Last Updated on December 10, 2023 by Lori Pace
Marriages and divorces across the states are down, a recent Census report shows. Amid slightly fewer women getting married in 2021, divorce rates dropped noticeably more to 6.9 per 1,000 women (aged 15 and above) from 9.7 per 1,000 women 10 years ago.
The report doesn’t state the reasons for the decline, but experts discovered that most countries, not just the U.S., report dropping marriage rates. According to one study by anthropologists at the University of Houston, some reasons include seeking independence, security of living with family members, and the ever-pervasive risk of infidelity.
Divorce expenses may also be a deterrent to marriage. With the average cost between USD$15,000 and USD$20,000, as per a Forbes estimate, it’s no surprise some women are hesitant to get hitched. But if you’re trapped in a marriage that’s long overdue for divorce, there are ways to keep costs to a more manageable amount.
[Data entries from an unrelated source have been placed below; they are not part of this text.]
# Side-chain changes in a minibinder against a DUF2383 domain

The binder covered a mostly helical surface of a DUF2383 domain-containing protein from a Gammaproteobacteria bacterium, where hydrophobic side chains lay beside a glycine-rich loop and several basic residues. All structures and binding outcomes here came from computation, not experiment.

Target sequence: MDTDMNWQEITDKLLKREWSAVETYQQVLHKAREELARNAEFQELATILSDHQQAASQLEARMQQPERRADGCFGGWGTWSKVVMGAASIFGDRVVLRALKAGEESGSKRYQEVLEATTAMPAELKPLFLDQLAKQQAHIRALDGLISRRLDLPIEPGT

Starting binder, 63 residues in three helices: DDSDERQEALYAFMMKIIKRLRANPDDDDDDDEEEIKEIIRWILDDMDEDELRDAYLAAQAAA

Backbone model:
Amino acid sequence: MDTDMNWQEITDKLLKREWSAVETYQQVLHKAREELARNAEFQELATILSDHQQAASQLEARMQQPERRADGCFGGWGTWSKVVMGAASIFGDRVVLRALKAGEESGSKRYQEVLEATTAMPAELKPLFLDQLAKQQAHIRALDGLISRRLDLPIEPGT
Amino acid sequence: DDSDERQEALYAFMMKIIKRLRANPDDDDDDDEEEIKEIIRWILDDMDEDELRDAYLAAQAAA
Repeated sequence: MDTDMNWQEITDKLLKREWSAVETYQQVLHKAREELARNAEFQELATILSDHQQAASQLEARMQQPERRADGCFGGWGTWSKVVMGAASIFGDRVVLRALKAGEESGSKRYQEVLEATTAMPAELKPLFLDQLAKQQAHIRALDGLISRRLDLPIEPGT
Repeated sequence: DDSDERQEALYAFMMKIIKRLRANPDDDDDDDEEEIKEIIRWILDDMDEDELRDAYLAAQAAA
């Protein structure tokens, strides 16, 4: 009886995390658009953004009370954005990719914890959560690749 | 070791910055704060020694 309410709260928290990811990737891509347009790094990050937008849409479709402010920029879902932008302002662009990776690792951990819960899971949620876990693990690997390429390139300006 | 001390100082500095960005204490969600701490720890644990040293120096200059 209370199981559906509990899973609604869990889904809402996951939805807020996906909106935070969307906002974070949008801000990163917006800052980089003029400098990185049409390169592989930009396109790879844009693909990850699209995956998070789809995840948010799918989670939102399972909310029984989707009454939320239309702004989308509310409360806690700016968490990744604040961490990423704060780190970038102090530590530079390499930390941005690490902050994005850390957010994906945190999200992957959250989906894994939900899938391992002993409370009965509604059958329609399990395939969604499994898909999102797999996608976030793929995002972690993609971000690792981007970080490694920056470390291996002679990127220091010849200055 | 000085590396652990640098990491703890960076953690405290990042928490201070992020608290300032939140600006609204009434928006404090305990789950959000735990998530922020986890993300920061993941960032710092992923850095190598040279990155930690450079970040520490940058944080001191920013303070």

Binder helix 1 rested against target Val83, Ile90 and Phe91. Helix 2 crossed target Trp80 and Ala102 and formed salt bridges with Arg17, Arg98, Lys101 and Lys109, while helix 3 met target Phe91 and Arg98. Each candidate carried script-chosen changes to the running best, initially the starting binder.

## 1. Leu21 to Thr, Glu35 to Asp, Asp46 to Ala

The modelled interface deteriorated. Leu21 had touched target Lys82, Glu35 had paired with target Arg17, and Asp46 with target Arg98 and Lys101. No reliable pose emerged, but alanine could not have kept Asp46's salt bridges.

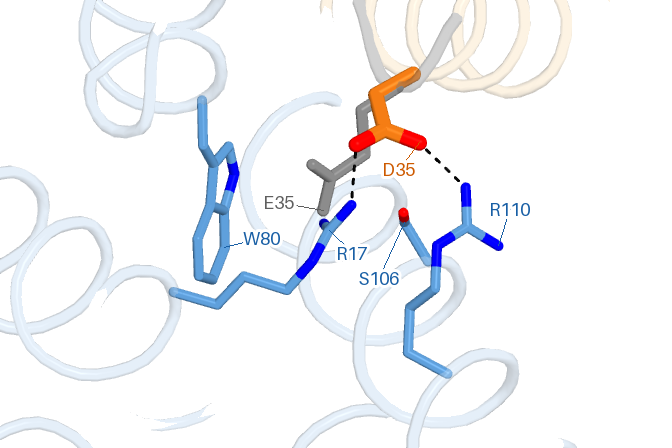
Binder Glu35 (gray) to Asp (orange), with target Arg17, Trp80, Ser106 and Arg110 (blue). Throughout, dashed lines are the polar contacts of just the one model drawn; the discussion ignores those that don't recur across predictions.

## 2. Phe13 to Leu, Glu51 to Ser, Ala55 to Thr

Mediation is different from court litigation in many ways. For starters, it doesn’t occur in court, which saves the couple in court fees, though they may have to pay a lawyer to serve as the third party. Moreover, the result of one usually leans toward a win-win situation.
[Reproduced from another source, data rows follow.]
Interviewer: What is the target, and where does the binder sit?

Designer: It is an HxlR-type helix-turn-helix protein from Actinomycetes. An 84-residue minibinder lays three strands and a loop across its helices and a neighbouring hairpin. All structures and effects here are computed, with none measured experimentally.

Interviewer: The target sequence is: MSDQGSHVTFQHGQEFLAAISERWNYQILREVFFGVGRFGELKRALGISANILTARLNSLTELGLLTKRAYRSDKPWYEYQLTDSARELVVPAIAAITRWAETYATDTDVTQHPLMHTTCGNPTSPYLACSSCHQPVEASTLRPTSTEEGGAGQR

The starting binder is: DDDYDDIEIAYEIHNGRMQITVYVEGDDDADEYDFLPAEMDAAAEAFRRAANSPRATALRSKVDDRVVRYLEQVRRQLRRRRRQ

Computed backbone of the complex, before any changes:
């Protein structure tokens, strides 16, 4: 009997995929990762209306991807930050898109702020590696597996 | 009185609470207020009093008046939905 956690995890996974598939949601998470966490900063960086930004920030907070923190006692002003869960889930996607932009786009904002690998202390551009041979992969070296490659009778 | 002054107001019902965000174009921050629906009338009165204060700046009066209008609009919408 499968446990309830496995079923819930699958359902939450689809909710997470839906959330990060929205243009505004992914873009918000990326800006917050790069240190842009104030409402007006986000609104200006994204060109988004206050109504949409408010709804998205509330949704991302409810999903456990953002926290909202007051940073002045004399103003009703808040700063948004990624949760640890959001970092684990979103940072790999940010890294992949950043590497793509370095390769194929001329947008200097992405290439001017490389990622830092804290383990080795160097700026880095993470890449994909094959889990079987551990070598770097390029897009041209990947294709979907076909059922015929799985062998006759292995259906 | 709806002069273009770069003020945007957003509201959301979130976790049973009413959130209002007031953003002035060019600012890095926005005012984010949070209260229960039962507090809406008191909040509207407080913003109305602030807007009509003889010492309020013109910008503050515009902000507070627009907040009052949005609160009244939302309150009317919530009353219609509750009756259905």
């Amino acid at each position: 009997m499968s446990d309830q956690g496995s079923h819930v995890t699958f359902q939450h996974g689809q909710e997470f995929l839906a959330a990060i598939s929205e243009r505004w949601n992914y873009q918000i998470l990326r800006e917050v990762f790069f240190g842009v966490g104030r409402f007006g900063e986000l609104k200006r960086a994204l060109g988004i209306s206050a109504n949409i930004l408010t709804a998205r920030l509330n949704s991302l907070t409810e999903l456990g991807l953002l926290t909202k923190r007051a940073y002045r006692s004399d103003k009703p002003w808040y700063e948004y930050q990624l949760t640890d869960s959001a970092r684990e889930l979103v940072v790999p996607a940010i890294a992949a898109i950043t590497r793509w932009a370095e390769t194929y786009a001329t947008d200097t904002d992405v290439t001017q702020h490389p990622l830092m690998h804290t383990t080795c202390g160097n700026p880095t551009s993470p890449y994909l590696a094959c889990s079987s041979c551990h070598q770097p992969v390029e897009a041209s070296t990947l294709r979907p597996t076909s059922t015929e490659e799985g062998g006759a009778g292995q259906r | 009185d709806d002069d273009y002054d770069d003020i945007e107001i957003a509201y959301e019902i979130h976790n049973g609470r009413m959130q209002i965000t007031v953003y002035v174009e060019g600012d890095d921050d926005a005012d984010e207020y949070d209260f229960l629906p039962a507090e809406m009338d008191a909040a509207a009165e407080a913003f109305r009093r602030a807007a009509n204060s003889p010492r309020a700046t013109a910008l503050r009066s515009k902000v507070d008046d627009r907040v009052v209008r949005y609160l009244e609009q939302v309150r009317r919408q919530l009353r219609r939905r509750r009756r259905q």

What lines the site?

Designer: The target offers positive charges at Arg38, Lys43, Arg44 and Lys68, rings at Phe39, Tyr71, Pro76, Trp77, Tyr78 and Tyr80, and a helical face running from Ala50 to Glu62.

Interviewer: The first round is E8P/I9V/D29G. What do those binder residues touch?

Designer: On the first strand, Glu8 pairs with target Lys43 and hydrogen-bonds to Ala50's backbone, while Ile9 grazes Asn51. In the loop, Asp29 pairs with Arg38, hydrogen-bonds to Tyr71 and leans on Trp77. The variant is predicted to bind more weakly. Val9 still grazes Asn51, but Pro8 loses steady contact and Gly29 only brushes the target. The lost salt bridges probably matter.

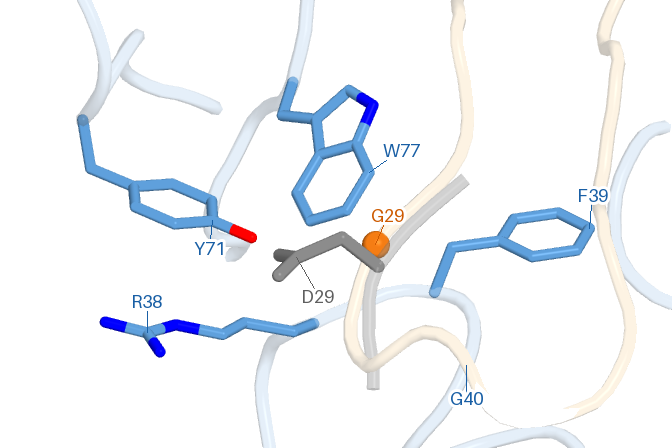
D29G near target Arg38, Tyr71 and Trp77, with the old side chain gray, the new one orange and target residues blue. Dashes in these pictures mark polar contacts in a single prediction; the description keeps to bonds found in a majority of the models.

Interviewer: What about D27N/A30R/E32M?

Choosing a mediator vs divorce lawyer boils down to two things: the nature of the divorce and your budget. Without court expenses and with the option of choosing a non-lawyer to mediate the divorce, mediation is much cheaper. It also makes sense if the divorce involves children or can be completed quickly and more amicably.
However, mediation won’t be effective if there’s a clear animosity between the couple, such as a history of domestic violence or the other party hiring a lawyer. In such situations, you can expect the other party to put their foot down and settle the matter before a judge. Also, if you feel you’re entitled to a larger portion of marital property, this method is less likely to achieve that outcome.
Mediators can’t provide legal advice to both parties, even if they’re divorce lawyers. Doing so defeats the purpose of them being a neutral witness to the proceedings.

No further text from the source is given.